Note: I omitted all the standard includes to save on vertical space.

// define a custom deleter
void custom_int_deleter(int* ptr)
{
    std::cout << "Destroying int pointer..." << std::endl;
    delete ptr;
}
// define a class spinning up a thread
class SomeClass
{
public:
    SomeClass()
    : value_(new int(12), &custom_int_deleter) 
    {
        // spin up a separate thread
        future_ = std::async([this](){
            // wait for 1 second before executing any actions in the thread
            std::this_thread::sleep_for(std::chrono::seconds(1));
            std::cout << "Starting a separate thread!" << std::endl;
            std::cout << "Value: " << *value_ << std::endl;
        });
    }
    ~SomeClass() { std::cout << "Destroying SomeClass..." << std::endl; }

    std::future<void> future_;
    std::unique_ptr<int, void(*)(int*)> value_;
};

int main(int argc, char** argv)
{
    SomeClass obj;
}

Note for beginners: If you don’t like function pointer syntax in the unique pointer declaration, you can replace void(*)(int*) with decltype(&custom_int_deleter). Just remember, that it’s not just a matter of personal preferences, but a matter of value which each of these ways brings. The first one abstracts you from the function name, the second one abstracts you from the function signature. The signature of the deleter is always void(T*) and that’s why I chose in the example to abstract from the deleter’s name.
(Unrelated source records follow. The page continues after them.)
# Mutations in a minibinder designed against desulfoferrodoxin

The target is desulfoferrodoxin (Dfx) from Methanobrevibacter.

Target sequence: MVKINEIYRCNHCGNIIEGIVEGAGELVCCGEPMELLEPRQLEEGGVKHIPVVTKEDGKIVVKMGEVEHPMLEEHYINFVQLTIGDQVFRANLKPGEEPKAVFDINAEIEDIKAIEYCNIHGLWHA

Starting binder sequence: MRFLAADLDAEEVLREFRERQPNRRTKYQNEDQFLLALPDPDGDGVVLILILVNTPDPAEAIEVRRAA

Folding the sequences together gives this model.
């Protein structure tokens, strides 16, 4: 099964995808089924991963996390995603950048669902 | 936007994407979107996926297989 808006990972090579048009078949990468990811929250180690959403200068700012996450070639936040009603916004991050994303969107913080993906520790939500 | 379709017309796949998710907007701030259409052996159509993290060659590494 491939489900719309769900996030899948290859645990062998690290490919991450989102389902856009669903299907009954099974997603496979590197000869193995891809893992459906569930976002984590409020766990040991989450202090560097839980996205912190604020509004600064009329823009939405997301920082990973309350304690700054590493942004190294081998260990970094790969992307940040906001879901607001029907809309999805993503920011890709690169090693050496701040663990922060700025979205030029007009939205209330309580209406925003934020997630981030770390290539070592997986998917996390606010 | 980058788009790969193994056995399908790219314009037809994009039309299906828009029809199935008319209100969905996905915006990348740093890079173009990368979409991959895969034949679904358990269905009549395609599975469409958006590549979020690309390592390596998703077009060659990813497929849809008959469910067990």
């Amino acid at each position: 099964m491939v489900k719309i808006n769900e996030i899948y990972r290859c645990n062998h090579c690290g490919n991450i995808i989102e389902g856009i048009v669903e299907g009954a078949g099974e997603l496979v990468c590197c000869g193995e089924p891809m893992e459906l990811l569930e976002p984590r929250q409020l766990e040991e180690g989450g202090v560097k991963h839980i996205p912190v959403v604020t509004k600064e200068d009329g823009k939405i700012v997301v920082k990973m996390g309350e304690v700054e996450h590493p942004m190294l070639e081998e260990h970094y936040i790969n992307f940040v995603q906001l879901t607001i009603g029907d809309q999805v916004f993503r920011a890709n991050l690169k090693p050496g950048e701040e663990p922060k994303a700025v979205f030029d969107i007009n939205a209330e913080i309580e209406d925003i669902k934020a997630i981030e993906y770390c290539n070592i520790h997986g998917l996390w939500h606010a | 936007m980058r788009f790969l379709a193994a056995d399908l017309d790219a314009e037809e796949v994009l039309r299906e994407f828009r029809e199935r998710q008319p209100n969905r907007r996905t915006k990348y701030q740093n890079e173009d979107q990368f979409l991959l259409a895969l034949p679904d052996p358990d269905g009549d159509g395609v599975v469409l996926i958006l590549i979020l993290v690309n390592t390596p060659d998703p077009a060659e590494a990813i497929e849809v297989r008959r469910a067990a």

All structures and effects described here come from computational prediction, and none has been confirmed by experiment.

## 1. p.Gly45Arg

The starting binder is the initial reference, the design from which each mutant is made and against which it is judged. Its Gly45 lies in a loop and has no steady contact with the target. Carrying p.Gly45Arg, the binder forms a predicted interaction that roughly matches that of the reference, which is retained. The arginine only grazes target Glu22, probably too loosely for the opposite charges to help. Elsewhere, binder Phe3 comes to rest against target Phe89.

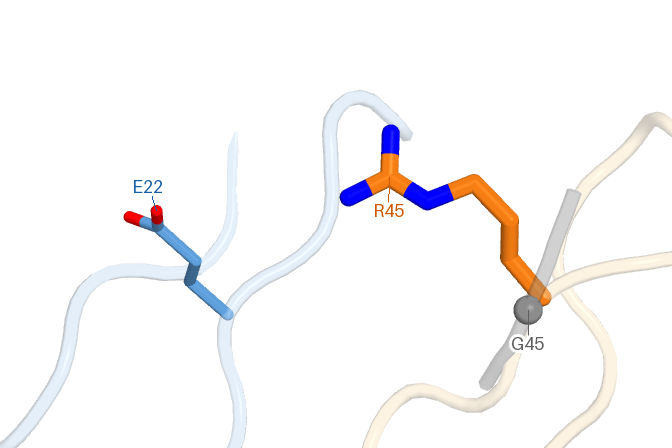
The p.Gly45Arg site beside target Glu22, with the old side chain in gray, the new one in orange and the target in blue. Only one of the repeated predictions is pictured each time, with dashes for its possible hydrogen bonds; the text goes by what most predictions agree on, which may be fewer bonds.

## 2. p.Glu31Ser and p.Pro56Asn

Now there’s still a segmentation fault, but the output gives us more information of what’s going on:

Destroying SomeClass...
Destroying int pointer...
Starting a separate thread!
Segmentation fault (core dumped)

It looks like the pointer gets destroyed before the thread starts what means that in line 19 we’re dereferencing a deleted pointer!
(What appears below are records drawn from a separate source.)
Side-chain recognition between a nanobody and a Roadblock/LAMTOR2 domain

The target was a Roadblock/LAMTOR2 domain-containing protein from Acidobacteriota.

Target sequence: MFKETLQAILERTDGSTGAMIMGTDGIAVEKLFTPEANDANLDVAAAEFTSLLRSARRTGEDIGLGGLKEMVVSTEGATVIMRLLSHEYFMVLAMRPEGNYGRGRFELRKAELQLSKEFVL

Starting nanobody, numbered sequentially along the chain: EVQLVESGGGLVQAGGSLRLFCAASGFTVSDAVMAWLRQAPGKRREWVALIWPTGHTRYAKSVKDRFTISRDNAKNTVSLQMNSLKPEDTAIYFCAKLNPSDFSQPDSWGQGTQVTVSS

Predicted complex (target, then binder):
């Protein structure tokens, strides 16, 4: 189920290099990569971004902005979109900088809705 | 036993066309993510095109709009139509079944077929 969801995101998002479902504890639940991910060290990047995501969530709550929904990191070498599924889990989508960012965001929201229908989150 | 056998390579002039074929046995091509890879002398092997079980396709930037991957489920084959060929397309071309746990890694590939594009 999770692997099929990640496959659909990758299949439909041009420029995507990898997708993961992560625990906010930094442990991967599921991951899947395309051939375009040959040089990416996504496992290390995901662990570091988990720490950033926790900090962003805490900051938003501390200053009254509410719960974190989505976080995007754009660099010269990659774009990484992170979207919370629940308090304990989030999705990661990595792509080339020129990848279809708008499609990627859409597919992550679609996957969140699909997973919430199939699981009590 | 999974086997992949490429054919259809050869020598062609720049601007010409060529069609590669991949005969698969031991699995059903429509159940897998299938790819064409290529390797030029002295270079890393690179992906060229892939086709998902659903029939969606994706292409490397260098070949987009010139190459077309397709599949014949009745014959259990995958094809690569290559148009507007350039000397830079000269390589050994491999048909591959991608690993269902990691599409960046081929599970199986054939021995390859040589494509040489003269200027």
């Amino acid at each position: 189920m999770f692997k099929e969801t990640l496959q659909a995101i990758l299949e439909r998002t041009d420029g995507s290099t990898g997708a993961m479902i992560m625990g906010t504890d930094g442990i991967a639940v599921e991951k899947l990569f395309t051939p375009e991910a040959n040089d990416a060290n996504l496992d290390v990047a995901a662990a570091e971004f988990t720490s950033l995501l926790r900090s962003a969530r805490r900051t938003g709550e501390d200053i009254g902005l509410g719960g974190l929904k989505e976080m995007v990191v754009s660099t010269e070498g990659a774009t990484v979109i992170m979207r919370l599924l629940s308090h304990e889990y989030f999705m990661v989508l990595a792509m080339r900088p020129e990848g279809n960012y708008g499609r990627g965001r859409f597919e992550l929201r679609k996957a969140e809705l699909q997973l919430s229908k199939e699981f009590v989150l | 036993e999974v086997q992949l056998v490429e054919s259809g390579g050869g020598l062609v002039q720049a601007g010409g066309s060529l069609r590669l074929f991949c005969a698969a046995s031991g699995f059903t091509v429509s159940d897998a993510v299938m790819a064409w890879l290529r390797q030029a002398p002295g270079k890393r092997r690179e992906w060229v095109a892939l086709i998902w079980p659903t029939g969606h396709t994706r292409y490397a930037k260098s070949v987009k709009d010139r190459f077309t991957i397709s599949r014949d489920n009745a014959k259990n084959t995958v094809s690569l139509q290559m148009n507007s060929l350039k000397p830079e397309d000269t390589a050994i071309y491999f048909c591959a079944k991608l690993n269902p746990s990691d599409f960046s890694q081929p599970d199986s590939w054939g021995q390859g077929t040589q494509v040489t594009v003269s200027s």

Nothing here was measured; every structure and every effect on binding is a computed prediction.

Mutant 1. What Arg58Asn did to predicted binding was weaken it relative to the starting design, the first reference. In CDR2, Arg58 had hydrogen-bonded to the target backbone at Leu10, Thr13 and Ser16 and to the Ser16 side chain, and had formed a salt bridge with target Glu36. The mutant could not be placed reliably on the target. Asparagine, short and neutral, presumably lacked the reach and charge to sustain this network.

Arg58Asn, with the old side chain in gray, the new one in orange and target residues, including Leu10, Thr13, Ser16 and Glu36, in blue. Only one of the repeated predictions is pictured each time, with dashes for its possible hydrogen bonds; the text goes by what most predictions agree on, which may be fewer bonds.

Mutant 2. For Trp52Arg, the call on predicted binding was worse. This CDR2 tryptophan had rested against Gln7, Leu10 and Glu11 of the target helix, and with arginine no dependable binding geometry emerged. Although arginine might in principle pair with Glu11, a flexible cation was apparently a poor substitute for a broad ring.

The reason behind this behavior is the order of destruction of the class member variables – the same as in every other scope in C++, the member variables are destroyed in the reverse order of how they were created. By default, the construction order is just the order of the members in the class definition, so in case of our example it’s the following:

std::future<void> future_;
std::unique_ptr<int, void(*)(int*)> value_;

What means that if value_ is created after the future_, it will be destroyed before the destructor of future_ gets called, potentially allowing the associated thread to outlive the member variables which it may be using before finishing – exactly as in our example. The fix for that may be as simple as changing the order of the members in the class definition:

std::unique_ptr<int, void(*)(int*)> value_;
std::future<void> future_;

After that, the destructor of future_ will wait in a blocking way for the thread to finish before other members are destroyed:

Destroying SomeClass...
Starting a separate thread!
Value: 12
Destroying int pointer...

What about real life?

The above example was pretty easy to debug because we were explicitly using a resource after it has been explicitly deleted, but remember that in real life such kind of bugs may be much more tricky to track down because your thread’s code may look more like this:

future_ = std::async([this](){
    std::lock_guard<std::mutex> lock(mtx_);
    // lots of code and some time-consuming processing
});

After looking at this example you can say:

“Lock guard locks mutex at the beginning of the thread, so I’m fairly sure that the mutex will be valid at that point of time”.

However, in the above example it’s not the locking which is the problematic part – it’s the unlocking. See, the std::lock_guard holds a reference to the mutex which is then locked in the lock guard’s constructor and unlocked in the destructor. Are you sure that by the time the thread scope exits and lock guard attempts to unlock the mutex, the mutex will still be there?